Por el pasillo del Centro para la Tercera Edad Javier resuena el eco metálico de un mar de muletas. La persona que las lleva avanza de forma tranquila, saludando a unos t a otros, con una voz que presagia buenos sentimientos. Se dirige al despacho de Maruja, la directora. Al entrar nos le como el padre Murga, el hombre más querido y admirado de toda La Ventilla, no en vano en esta barriada de Tetuán ha pasado 50 años de su vida (y ya tiene 86) siempre ayudando a los demás: alimentándolos en tiempo de hambre, dando clase a los niños, vistiéndoles, llevándoselos de vacaciones, en fin, desviviéndose por los necesitados, sin pedir nada a cambio. El sí que merece el calificativo de Santo. Su corazón y su alma, tan limpios y puros como el brillo de sus ojos, ya tienen un lugar de privilegio reservado en el cielo.

“Nací en 9 de septiembre de 1910, en Castillo de Bayuela (Toledo) y soy el más pequeño de una familia de siete hijos. Mi madre tenía una ilusión enorme en que alguno de nosotros fuese sacerdote y como ninguno de mis hermanos acabo los seminarios solo la quedaba yo”. El Padre Murga rememora su infancia, con gran nitidez y acordándose de los más pequeños detalles: “A los 12 años me fui a Ciudad Real, donde pedían chicos para ser jesuitas. Cuando llegue allí sentí algo especial y me dije “este es mi sitio”. Fue el primer contacto con la que iba a ser su votación, su vida. Lo que más recuerda de esa etapa es una fundación de teatro “en la que hice llorar el público y mis superiores comentaron “vale para emocionar por lo tanto vale para jesuita”.
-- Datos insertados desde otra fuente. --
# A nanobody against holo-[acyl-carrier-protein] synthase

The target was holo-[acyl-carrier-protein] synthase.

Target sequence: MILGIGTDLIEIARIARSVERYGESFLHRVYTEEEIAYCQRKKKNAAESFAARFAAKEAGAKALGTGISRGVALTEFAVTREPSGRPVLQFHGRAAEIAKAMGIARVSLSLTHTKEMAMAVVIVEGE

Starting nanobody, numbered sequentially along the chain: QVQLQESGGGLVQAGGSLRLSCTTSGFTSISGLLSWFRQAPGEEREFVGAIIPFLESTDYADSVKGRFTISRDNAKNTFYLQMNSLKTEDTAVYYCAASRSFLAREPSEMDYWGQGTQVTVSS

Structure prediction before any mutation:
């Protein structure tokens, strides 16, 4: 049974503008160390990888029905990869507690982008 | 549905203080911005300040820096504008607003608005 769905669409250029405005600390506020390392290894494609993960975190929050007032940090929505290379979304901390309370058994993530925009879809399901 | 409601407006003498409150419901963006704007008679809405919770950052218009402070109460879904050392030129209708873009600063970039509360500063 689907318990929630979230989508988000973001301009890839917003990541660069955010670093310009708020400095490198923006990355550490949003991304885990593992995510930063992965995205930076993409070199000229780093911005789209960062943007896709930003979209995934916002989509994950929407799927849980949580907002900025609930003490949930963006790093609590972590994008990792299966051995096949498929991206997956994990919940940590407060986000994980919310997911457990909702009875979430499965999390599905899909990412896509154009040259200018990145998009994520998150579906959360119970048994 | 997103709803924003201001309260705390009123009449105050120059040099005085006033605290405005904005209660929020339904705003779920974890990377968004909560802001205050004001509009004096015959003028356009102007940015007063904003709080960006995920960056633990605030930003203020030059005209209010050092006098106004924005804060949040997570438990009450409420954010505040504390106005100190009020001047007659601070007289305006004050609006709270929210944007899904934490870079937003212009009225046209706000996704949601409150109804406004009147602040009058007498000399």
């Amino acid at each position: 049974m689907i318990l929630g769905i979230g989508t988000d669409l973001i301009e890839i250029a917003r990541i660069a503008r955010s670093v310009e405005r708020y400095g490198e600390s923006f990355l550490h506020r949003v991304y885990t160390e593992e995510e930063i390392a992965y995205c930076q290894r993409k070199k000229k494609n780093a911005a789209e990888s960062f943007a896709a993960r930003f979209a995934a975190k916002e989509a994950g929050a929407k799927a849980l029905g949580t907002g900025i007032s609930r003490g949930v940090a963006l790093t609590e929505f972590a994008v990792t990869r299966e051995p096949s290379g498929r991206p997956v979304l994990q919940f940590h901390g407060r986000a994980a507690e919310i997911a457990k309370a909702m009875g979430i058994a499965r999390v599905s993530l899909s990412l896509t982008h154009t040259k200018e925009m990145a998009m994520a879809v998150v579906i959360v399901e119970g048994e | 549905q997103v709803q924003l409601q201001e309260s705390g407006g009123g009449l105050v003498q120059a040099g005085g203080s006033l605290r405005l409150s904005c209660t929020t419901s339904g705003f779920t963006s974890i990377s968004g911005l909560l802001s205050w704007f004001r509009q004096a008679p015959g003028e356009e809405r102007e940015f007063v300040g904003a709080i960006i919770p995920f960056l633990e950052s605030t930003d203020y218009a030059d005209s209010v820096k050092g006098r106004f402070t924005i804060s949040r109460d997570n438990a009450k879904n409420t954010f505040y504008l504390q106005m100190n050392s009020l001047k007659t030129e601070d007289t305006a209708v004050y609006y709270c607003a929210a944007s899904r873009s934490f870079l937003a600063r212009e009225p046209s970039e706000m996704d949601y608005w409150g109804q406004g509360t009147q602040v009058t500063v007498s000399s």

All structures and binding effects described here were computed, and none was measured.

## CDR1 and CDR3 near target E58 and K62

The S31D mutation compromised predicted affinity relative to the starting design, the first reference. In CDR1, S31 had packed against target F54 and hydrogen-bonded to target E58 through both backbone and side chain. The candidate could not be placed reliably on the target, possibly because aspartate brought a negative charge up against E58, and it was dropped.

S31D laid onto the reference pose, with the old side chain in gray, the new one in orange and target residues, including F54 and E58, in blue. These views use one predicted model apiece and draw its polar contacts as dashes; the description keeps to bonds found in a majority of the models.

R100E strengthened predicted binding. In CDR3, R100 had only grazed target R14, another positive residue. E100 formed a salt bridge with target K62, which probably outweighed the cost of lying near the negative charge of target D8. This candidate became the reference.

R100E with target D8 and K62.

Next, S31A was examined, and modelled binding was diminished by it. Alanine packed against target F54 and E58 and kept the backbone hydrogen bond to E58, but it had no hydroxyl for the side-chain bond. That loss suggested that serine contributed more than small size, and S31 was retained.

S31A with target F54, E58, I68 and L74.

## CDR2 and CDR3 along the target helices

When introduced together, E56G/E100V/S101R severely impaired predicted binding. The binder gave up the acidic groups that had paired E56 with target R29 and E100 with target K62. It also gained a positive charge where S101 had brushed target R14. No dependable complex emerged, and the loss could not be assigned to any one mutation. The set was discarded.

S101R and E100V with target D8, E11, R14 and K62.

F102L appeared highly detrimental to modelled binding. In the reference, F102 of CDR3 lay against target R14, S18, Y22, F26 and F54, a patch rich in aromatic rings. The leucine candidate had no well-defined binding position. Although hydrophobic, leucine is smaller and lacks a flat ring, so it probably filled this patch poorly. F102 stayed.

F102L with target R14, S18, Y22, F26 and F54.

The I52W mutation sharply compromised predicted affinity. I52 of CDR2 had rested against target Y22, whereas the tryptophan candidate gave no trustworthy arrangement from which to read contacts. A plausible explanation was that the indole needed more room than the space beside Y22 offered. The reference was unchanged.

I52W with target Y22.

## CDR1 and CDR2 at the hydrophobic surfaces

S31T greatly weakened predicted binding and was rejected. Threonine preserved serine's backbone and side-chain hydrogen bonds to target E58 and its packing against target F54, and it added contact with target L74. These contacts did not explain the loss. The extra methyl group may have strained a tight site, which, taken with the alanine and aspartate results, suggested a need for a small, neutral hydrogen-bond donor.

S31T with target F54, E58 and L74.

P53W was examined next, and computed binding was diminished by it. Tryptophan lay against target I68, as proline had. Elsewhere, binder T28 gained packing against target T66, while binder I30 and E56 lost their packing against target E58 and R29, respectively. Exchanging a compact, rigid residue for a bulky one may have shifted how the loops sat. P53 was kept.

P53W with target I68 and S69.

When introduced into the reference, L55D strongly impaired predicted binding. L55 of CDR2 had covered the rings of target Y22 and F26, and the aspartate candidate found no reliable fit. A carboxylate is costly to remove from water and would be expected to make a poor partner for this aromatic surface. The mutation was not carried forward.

De ahí paso al Noviciado de Aranjuez, en 1927 y cuando en el 31 se promulgo un decreto que expulsaba de España a la Compañía de Jesús “por obedecer al Papa, una autoridad diferente a la española, nos trasladamos a Hamburgo, unas 400 personas para seguir estudiando filosofía, luego pasamos a un pueblo de Bélgica y tres años después volví a Madrid porque me faltaba un curso de magisterio”. No estuvo mucho, ya que nueve días antes de estallar la Guerra Civil “nos enviaron a Portugal en previsión de lo que iba a ocurrir”. Por eso reconoce, mientras elevan sus ojos másallá del techo, que “no pase hambre ni miedo, gracias a Dios”.

Cuando acabo el conflicto bélico siguió con sus estudios, en Granada, de nuevo en un colegio de la capital y finalmente en Puerto de Santa María (Cádiz). Era el año 1945, “el 15 de julio tomé el tren por la mañana para venir a Madrid, sin saber a dónde. Por la ventilla alguien me entregó un sobre con una carta en la que se me decía que venía a La Ventilla y hasta ahora”, comenta el Padre Murga, moviendo sus grandes manos y riendo aquella ocurrencia del destino.
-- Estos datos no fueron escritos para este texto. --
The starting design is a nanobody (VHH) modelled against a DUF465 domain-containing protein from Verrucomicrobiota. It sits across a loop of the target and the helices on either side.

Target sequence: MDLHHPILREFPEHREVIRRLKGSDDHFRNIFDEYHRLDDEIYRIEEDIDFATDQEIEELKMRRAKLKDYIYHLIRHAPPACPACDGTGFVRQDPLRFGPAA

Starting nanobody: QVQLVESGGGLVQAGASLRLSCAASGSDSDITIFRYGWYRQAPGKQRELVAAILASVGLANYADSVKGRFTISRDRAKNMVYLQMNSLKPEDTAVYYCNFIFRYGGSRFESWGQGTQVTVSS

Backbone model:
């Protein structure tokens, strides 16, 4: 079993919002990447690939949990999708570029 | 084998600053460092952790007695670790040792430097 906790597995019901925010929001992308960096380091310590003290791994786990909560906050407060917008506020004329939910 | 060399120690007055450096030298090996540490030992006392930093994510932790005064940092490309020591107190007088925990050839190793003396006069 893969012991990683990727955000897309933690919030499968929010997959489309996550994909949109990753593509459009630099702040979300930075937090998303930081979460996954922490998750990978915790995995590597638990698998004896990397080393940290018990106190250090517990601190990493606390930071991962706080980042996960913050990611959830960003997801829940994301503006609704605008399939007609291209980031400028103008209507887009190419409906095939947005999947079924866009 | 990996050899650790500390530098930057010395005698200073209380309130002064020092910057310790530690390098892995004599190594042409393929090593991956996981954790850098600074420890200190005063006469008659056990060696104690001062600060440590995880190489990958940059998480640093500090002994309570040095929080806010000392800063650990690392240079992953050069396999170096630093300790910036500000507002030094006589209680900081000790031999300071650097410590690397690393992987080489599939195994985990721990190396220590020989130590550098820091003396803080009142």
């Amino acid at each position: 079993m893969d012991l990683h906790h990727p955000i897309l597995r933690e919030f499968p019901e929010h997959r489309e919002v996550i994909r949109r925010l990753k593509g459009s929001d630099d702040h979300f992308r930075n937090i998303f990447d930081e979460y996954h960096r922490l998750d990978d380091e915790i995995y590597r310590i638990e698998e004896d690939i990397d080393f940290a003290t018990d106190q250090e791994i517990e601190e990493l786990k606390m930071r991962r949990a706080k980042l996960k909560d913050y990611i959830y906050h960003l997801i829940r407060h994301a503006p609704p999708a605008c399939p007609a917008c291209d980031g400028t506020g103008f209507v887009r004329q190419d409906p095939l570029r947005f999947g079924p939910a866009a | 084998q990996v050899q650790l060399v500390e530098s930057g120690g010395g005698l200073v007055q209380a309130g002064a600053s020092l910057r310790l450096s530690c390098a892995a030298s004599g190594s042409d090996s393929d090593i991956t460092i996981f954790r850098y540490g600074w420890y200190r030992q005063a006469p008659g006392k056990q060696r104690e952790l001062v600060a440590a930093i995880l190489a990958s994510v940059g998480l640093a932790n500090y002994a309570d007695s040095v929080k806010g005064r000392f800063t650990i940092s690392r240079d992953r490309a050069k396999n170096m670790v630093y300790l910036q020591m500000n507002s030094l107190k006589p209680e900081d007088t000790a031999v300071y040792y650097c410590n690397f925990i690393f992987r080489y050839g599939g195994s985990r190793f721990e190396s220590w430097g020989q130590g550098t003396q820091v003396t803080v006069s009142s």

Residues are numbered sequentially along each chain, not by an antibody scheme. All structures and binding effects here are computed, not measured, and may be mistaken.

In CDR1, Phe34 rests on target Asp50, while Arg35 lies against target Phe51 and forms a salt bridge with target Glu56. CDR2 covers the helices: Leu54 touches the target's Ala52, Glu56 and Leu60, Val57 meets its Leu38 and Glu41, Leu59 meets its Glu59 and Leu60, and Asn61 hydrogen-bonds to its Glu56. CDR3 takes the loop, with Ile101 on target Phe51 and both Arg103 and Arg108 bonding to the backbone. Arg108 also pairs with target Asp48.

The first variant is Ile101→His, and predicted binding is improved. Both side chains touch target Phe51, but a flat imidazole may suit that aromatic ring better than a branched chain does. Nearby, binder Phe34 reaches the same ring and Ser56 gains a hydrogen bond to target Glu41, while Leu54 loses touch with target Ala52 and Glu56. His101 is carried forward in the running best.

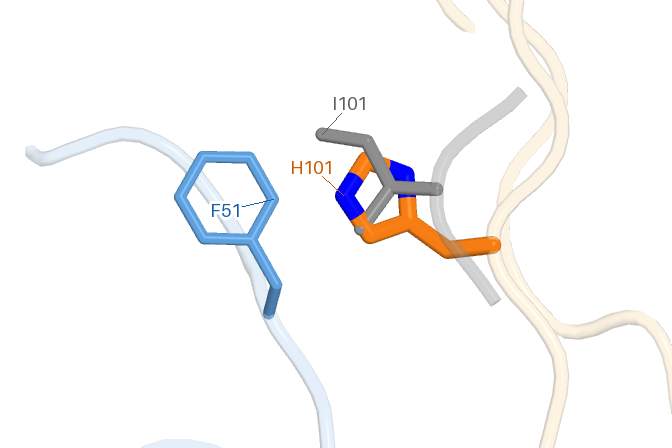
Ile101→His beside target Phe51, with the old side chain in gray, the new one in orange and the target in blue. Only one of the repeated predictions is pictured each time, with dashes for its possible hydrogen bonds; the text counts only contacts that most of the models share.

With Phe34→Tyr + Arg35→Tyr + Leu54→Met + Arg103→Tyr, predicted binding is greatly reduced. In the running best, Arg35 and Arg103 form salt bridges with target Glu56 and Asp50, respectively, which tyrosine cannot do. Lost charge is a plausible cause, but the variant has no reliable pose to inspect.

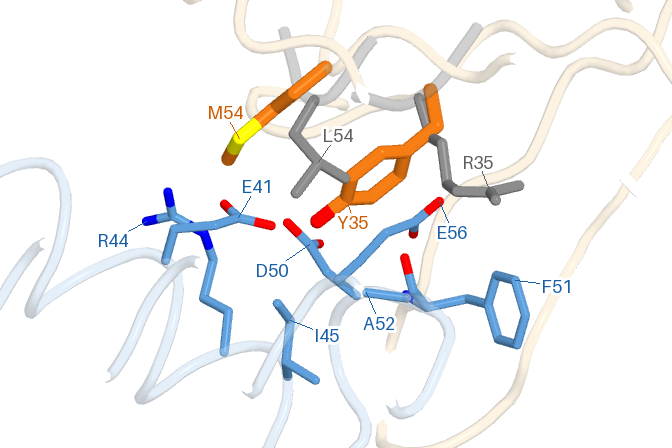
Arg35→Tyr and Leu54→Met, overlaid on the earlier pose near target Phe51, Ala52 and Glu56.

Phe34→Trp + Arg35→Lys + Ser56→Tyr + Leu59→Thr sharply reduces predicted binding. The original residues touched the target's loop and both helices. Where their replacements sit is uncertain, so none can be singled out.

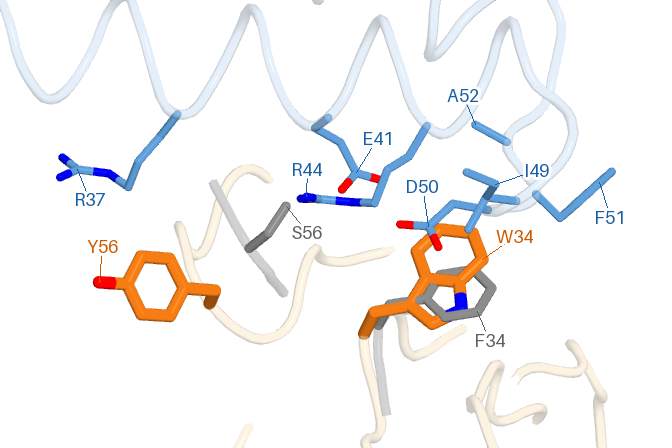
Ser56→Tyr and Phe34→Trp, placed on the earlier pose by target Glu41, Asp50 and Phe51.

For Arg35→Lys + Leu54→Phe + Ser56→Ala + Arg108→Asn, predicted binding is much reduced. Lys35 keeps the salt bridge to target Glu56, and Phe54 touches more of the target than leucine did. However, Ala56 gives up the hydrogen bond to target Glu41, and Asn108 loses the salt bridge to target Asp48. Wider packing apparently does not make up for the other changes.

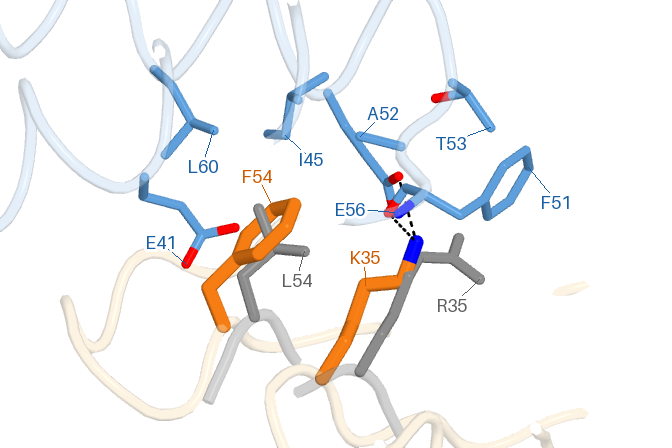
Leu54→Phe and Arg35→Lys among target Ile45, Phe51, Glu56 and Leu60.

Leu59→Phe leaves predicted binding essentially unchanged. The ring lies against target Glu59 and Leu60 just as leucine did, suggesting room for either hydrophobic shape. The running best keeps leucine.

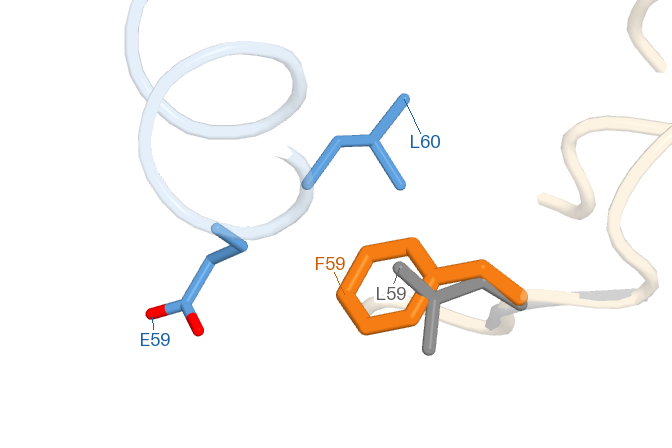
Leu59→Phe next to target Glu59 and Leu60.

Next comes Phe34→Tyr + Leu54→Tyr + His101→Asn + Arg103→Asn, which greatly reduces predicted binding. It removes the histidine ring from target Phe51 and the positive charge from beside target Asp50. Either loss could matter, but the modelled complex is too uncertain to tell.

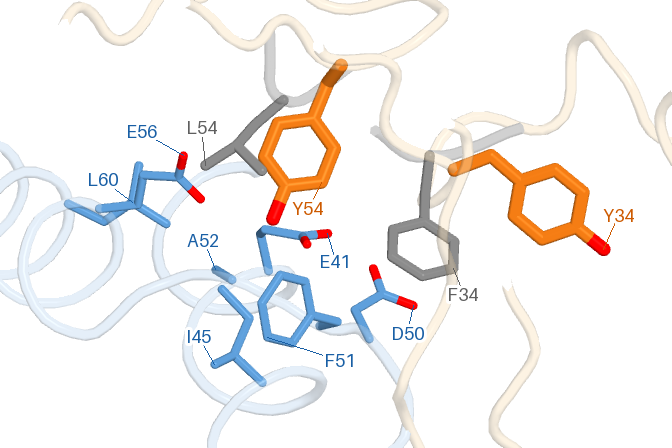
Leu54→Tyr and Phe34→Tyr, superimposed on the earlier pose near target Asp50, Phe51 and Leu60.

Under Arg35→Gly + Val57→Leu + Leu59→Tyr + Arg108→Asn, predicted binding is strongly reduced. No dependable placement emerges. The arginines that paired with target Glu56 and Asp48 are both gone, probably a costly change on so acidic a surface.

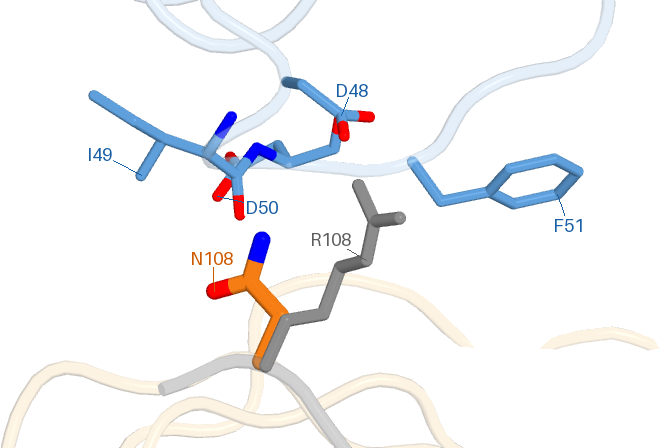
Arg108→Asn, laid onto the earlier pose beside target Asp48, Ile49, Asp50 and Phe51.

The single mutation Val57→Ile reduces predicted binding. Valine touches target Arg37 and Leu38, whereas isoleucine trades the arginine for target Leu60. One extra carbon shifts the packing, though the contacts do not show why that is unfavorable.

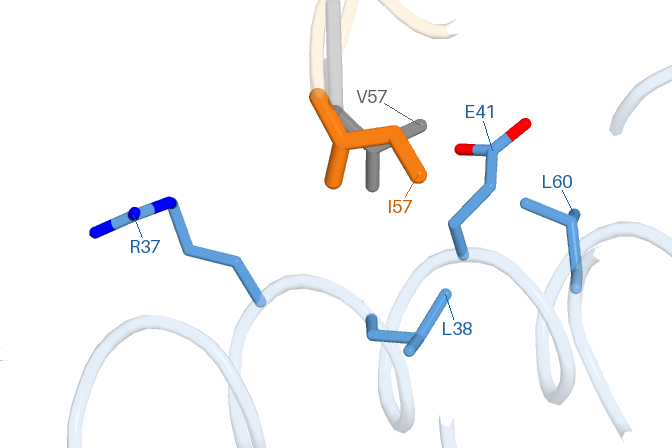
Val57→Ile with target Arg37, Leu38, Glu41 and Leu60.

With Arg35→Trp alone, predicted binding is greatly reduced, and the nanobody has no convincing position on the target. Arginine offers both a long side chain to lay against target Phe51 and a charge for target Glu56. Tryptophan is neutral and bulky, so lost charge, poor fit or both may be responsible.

Y así llego a la Parroquia de San Francisco Javier, que tenía una escuela, con cinco clases:” entonces había mucha hambre, los chicos venían con harapos y yo me ocupe de ellos y sus familias. Íbamos por judías a Barco de Ávila, por lentejas a Cuenca, mendigando ayudas estatales, hasta que por fin se quitó la hambruna en La Ventilla”. Tiempos difíciles, sin duda, que han quedado atrás, aunque no en la mente de todos aquellos que recibieron la ayuda de este gran hombre de espíritu noble.
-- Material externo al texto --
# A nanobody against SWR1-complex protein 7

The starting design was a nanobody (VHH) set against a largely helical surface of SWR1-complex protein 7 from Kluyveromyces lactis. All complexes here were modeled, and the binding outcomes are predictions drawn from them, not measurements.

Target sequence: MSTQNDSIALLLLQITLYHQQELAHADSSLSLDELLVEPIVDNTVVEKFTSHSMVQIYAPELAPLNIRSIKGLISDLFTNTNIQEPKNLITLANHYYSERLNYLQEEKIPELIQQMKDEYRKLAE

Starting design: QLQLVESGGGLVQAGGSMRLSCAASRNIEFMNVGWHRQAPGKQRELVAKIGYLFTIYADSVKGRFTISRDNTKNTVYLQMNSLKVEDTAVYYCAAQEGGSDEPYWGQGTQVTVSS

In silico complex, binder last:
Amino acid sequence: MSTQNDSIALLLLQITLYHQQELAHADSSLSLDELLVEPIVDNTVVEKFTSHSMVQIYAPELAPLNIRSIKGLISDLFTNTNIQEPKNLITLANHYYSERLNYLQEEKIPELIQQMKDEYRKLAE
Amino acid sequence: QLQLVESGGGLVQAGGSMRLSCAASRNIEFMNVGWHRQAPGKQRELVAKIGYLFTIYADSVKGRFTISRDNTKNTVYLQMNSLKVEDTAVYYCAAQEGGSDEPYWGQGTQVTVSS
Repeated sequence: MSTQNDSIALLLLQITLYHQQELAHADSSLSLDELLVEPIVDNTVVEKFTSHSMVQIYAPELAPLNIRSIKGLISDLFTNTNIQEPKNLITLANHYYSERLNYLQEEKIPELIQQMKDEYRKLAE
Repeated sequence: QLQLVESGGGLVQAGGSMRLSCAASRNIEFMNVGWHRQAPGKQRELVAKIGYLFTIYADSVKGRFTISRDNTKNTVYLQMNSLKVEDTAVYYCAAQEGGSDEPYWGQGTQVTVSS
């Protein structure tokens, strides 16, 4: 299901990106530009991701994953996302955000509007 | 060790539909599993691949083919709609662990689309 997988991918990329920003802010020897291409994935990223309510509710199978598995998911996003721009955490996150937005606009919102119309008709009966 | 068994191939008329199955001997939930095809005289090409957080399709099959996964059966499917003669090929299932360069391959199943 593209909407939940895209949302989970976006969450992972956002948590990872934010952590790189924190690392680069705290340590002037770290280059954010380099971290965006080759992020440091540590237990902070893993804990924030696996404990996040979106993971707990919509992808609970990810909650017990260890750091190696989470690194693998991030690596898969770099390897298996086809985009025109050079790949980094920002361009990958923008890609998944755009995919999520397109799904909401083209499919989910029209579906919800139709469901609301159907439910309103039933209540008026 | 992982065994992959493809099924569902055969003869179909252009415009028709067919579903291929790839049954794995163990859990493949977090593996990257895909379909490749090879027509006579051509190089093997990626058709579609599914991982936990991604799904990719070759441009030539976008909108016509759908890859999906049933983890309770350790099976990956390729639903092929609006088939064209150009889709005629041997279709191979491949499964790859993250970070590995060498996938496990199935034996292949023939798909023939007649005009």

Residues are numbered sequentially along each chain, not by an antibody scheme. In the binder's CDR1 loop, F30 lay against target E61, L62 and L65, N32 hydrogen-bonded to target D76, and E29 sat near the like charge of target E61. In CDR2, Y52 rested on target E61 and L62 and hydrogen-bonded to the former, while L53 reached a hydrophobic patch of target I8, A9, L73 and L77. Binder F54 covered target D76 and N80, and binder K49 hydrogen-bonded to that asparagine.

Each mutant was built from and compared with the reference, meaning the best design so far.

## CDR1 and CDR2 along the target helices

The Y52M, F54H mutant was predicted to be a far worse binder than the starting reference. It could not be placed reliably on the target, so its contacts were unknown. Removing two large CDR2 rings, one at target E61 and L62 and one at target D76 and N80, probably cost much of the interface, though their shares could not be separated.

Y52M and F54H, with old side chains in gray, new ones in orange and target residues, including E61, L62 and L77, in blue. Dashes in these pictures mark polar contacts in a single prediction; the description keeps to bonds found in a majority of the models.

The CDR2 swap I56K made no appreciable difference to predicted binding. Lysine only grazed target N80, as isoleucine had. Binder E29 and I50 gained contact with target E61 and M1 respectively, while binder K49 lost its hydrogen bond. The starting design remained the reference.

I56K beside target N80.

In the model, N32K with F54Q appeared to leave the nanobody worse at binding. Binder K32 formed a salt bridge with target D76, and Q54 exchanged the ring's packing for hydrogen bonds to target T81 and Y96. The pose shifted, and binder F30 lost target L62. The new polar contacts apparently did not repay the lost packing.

Hoy “soy un abuelito que voy con muletas por culpa de la artrosis. He dado clase (en OSCUS, Padre Piquer) hasta 1994 y ahora solo doy misa los domingos en la parroquia y hago acto de presencia aquí en el Centro”, señala humildemente. Lo cierto es que el Padre Murga, es una persona dinámica, vital, con sentido del humor y siempre dispuesto a echar una mano donde haga falta. La admiración y el cariño que despierta en los demás se lo ha ganado a pulso porque todo tiene quien todo da. ¡Va por usted, PADRE!